Shares around the globe are consolidating and there could possibly be extra losses forward, says Credit score Suisse’s Ray Farris.

The info is turning into “a lot choppier” as world development momentum approaches a peak, Farris, the agency’s South Asia CIO, instructed CNBC’s “Squawk Field Asia” on Wednesday.

“We’re most likely going right into a deeper correction in fairness markets globally,” Farris mentioned.

He mentioned, nonetheless, {that a} correction could current traders with a “nice alternative” after shares globally kicked off the 12 months with a robust begin.

By the tip of the primary quarter, the S&P 500 stateside jumped practically 6% from its last shut of 2020. In that very same interval, the pan-European Stoxx 600 surged round 7.66% whereas the Nikkei 225 in Japan gained 6.32% and Hong Kong’s Hold Seng index jumped 4.21%.

“Our focus has been to not chase the market greater over the past couple of months,” Farris mentioned. “We have been very cautious to be caught at strategic weights for equities in portfolios as a result of we wish to have the sources to benefit from a correction.”

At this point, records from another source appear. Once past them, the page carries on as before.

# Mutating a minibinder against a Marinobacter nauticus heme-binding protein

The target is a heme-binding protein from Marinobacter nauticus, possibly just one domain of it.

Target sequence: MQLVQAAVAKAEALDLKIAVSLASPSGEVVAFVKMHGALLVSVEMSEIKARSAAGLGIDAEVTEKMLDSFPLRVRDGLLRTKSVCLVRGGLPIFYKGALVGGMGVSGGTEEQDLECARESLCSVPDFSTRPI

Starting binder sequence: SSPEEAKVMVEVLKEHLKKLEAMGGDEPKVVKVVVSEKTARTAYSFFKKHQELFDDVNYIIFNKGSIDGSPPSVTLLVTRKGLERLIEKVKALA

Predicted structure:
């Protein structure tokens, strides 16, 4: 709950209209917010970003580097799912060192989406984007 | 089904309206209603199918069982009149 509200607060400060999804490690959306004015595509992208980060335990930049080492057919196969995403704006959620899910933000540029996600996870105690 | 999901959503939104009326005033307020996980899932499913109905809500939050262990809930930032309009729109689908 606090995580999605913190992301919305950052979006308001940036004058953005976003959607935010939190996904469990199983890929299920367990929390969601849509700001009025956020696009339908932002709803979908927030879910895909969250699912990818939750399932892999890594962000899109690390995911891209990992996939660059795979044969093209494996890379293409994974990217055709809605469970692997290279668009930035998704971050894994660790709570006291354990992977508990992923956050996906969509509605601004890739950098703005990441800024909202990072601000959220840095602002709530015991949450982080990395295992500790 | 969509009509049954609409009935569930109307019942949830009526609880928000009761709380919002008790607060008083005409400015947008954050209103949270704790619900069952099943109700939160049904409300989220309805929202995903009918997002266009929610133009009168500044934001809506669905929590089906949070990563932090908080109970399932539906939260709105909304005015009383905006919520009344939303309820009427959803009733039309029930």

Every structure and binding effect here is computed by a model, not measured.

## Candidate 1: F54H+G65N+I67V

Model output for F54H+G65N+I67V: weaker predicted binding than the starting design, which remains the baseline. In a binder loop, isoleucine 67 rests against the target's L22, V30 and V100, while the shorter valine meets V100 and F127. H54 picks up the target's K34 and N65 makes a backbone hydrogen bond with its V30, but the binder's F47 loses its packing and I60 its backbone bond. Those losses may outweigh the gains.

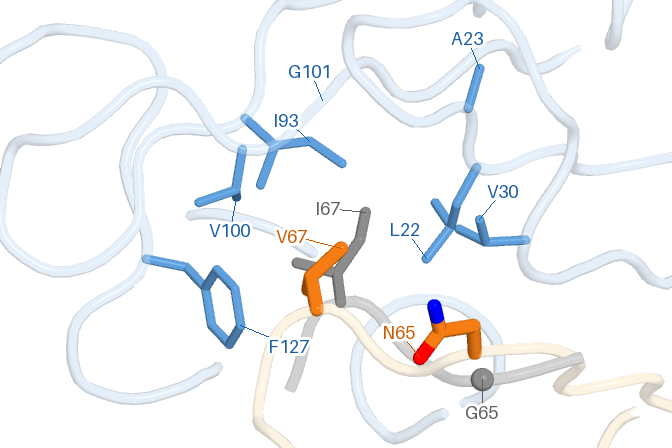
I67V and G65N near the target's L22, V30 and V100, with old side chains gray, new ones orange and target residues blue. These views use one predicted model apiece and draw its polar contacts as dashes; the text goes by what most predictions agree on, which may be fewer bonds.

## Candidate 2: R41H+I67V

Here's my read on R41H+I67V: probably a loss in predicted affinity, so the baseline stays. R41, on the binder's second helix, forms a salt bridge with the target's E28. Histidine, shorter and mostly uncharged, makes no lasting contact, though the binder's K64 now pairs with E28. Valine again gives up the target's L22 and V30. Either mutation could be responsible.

He defined that within the 30 years as much as 2019, “the common correction was about 14% however the common positive aspects from that trough of that correction had been 39%.” Farris mentioned in 2020 the S&P 500 noticed a median correction of about 9%, whereas the next positive aspects had been about 29%.

Markets in a whirlwind

Whereas many main markets posted robust first-quarter performances, equities have been risky in latest classes.